Catalytic co-pyrolysis of 5-Amino-1H-Tetrazole assembled with copper and boron powder: Pyrolysis kinetics and reaction mechanism

As a novel rich nitrogen content material, 5-Amino-1H-Tetrazole (5AT) has been considerably popularized in the propellants area recently. The pyrolysis is deemed as the prelude of combustion for solid phase 5AT, which plays a crucial role in combustion process and grasping the pyrolysis characteristics will be more beneficial to further explore the combustion properties of 5AT-based propellant. In this paper, several efforts have been made to enhance the pyrolysis behaviors of 5AT, including employing metal particles as catalysts, and modifying the surface treatment method. Due to the calorific value, the boron and copper powder are selected as the potential catalysts.
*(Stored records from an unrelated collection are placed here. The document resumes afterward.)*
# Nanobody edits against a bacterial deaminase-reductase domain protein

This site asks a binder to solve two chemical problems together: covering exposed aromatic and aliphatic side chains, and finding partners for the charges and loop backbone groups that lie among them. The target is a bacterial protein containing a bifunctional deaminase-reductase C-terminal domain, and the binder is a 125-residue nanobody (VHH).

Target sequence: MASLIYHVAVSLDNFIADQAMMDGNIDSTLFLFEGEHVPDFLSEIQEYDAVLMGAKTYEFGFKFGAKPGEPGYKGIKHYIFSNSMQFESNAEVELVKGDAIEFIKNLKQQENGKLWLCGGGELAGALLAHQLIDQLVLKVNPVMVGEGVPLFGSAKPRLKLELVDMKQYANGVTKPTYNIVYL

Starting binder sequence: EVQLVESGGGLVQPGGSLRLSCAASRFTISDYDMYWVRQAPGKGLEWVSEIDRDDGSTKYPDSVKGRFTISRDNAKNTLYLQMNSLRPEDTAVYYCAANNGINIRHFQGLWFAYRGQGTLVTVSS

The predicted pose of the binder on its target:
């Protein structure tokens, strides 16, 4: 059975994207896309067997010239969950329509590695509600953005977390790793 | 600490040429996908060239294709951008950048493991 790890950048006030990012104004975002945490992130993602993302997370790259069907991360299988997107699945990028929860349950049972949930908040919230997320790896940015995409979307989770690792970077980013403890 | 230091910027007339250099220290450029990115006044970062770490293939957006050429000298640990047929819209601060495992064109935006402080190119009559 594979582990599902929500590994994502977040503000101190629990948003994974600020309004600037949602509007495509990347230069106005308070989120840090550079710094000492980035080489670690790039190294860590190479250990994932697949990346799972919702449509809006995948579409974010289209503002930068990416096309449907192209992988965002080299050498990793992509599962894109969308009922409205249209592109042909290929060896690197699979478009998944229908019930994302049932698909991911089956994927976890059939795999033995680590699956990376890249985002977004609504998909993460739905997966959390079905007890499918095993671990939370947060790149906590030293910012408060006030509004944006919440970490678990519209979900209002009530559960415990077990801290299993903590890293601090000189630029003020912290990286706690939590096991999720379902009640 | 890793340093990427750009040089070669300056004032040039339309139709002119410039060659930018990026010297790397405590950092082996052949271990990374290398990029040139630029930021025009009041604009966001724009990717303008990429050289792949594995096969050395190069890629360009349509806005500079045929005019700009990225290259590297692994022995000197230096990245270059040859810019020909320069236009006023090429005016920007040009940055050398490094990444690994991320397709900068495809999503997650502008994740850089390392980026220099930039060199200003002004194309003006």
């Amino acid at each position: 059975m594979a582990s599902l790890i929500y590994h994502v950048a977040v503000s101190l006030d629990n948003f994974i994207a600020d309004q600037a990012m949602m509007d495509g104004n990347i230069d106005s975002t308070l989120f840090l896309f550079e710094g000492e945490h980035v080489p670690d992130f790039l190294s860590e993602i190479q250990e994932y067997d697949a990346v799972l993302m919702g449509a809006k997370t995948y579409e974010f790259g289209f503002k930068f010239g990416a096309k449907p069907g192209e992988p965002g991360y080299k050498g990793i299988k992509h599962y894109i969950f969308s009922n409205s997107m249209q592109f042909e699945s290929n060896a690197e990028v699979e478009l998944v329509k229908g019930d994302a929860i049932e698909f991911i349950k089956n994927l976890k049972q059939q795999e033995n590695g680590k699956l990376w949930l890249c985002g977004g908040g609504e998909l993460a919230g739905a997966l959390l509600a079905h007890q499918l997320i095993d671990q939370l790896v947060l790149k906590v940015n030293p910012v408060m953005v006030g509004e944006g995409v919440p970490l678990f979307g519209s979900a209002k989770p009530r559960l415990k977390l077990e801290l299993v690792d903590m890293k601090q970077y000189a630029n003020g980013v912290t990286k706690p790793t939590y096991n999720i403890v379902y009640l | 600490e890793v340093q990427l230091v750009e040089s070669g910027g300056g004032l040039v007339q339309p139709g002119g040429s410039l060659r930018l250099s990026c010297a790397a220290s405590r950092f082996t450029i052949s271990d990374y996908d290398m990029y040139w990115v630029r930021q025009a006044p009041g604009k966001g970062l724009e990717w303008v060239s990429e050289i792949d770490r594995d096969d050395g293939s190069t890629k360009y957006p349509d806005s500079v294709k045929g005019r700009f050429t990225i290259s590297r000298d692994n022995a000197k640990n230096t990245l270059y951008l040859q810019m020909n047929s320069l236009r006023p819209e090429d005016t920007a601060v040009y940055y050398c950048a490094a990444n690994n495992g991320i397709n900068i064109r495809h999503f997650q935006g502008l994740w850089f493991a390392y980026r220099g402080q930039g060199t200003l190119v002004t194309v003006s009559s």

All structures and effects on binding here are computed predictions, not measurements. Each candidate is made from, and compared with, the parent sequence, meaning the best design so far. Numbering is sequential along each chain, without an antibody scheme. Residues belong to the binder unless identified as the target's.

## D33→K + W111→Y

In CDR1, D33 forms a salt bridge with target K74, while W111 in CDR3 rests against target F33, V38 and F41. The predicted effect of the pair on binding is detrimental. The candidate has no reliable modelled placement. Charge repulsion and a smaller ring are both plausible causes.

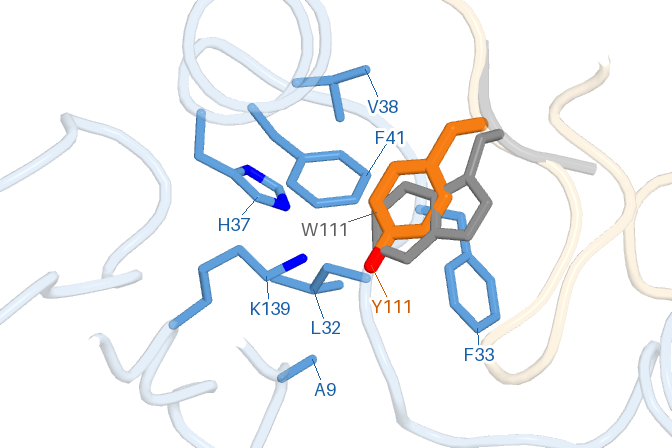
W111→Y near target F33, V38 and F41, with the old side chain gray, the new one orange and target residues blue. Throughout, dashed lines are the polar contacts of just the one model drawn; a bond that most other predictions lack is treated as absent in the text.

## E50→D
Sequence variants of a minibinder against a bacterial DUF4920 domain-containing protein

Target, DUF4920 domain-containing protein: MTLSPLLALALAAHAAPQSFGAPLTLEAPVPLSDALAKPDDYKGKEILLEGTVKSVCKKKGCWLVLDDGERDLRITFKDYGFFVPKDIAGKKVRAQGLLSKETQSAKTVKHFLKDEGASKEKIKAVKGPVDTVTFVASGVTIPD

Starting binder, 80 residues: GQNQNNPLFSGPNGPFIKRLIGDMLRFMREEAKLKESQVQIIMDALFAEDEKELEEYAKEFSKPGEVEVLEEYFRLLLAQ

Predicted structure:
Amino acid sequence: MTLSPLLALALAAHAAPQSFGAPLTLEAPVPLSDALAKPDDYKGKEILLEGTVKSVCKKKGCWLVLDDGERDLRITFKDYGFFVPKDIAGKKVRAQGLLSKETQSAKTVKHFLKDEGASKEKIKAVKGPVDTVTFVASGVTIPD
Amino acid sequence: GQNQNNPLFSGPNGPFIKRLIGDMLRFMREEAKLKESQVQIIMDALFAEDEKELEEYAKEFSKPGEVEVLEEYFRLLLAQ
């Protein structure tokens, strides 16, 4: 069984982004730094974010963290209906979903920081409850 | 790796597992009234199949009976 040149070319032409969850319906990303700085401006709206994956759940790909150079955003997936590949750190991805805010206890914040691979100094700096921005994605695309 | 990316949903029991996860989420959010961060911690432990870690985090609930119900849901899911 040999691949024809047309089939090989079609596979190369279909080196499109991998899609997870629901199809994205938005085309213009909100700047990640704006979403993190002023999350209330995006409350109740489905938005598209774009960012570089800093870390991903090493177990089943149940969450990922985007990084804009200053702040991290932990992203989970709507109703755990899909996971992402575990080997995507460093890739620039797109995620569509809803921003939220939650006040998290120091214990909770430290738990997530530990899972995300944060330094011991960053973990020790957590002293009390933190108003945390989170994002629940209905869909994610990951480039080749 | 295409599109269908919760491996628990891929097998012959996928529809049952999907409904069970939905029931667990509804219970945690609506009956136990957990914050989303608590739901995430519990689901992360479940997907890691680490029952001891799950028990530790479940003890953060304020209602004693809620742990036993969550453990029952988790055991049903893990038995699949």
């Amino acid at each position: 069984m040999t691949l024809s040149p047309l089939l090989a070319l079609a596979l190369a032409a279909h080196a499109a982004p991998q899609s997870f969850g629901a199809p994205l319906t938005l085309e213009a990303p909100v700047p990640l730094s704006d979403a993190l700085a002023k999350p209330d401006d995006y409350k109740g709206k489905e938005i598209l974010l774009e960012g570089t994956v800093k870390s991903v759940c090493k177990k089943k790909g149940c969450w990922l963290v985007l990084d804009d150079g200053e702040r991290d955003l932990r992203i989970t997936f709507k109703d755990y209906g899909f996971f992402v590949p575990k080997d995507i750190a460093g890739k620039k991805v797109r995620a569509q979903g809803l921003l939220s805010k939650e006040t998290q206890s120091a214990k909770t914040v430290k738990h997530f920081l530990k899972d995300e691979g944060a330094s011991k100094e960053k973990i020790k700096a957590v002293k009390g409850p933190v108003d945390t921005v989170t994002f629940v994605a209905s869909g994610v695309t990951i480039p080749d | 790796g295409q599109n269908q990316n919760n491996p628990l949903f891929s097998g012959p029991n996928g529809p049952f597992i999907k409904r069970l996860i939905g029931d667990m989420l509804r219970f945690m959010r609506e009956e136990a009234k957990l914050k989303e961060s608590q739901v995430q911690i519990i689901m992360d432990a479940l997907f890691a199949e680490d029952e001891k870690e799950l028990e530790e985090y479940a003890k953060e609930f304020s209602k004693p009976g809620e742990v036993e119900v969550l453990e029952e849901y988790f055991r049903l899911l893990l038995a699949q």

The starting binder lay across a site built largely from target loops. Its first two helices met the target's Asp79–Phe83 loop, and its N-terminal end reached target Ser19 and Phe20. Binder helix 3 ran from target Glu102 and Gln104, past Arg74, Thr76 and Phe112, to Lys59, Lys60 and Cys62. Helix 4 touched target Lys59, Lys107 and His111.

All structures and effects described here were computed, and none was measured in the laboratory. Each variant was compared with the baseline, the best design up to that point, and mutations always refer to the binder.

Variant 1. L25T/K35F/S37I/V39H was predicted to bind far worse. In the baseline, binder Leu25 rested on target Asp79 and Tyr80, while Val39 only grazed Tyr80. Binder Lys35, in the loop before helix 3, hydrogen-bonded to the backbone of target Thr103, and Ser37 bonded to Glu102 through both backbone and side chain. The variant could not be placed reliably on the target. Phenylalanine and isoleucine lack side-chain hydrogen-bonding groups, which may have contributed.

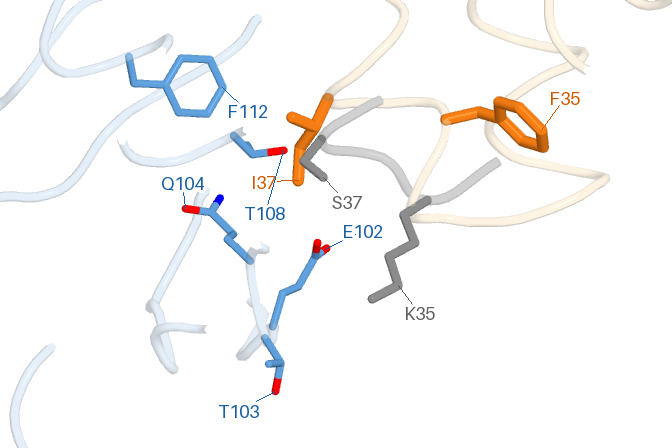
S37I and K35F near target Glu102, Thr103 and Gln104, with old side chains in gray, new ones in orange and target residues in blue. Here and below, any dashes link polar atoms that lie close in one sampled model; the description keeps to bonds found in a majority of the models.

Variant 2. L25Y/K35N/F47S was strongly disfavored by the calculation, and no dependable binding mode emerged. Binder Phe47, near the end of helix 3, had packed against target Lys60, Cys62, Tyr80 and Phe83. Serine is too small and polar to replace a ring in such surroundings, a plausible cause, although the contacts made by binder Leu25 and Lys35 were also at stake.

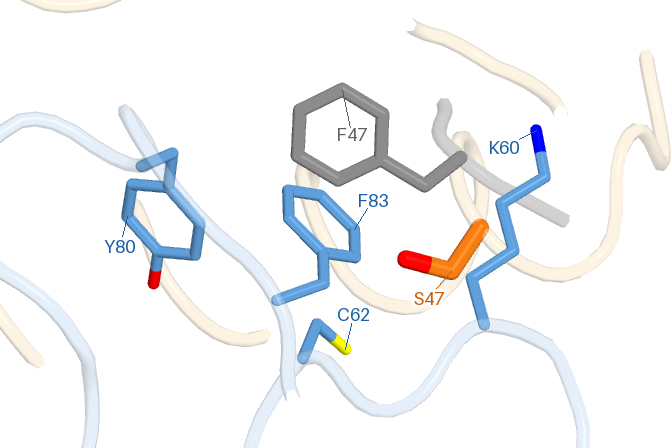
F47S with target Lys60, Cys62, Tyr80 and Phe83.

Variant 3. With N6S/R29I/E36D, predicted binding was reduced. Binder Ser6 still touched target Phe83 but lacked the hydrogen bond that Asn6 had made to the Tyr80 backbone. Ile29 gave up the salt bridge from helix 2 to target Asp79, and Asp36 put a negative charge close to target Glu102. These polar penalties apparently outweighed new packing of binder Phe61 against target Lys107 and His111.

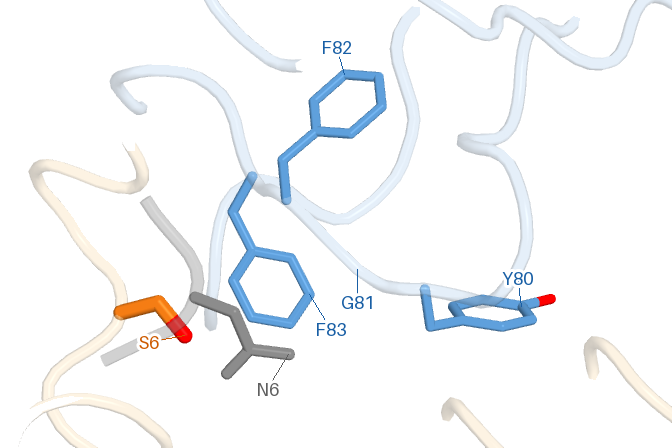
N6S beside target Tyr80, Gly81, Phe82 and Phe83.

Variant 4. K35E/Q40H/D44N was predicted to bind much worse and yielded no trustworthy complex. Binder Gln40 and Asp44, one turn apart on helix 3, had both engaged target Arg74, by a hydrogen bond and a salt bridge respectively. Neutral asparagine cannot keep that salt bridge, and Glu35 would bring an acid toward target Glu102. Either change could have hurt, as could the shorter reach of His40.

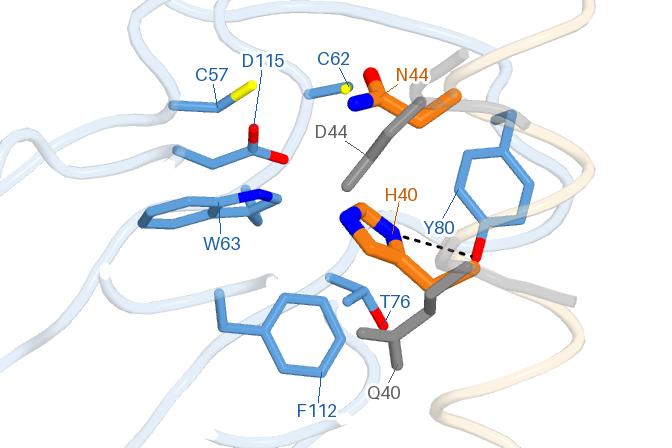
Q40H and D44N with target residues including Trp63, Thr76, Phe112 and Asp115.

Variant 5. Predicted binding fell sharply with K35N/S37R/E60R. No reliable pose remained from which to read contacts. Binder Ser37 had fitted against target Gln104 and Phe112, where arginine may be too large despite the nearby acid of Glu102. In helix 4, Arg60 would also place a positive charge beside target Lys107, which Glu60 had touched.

The solvent/non-solvent (S/NS) and solution recrystallization method are compared to explore the impact of these two modification methods. TG-FTIR technique is applied to capture evolved signals of organic compounds to further deduce the most probable decomposition pathway. Moreover, model-free and model-fitting methods are both employed to calculate the kinetic parameters. The results reveal that, for the modified 5AT samples with the same boron powder catalyst, the activation energies and reaction model (all governed by F4) in the initial stage (100-330 degrees C) are not significantly impacted by these two modification methods. However, during the latter stages (400-750 degrees C), the catalytic actions of boron powder appear to be more active, and solution recrystallization method exerts better modification effect, the activation energies was reduced 18.3 kJ/mol and 10.9 kJ/mol respectively for the latter stages compared to S/SN method. Also, the reaction model is transformed from n(th-)dimensional model (D3) to n(th)-order model (F1) in the third stage. Particularly, the catalytic actions of copper powder results in the simplification of decomposition steps for 5AT, the activation energies was 138.8 kJ/mol and the catalytic effect of which was improved about 25% compared to the catalytic effect of boron powder in the first stage and its reaction model is also found to be changed into F3. It illustrates that copper powder could embody a better catalytic effect than boron powder under the same modification method. The conclusions of this study could provide a worthwhile guidance for the understanding, designs and applications of the 5AT-based propellants.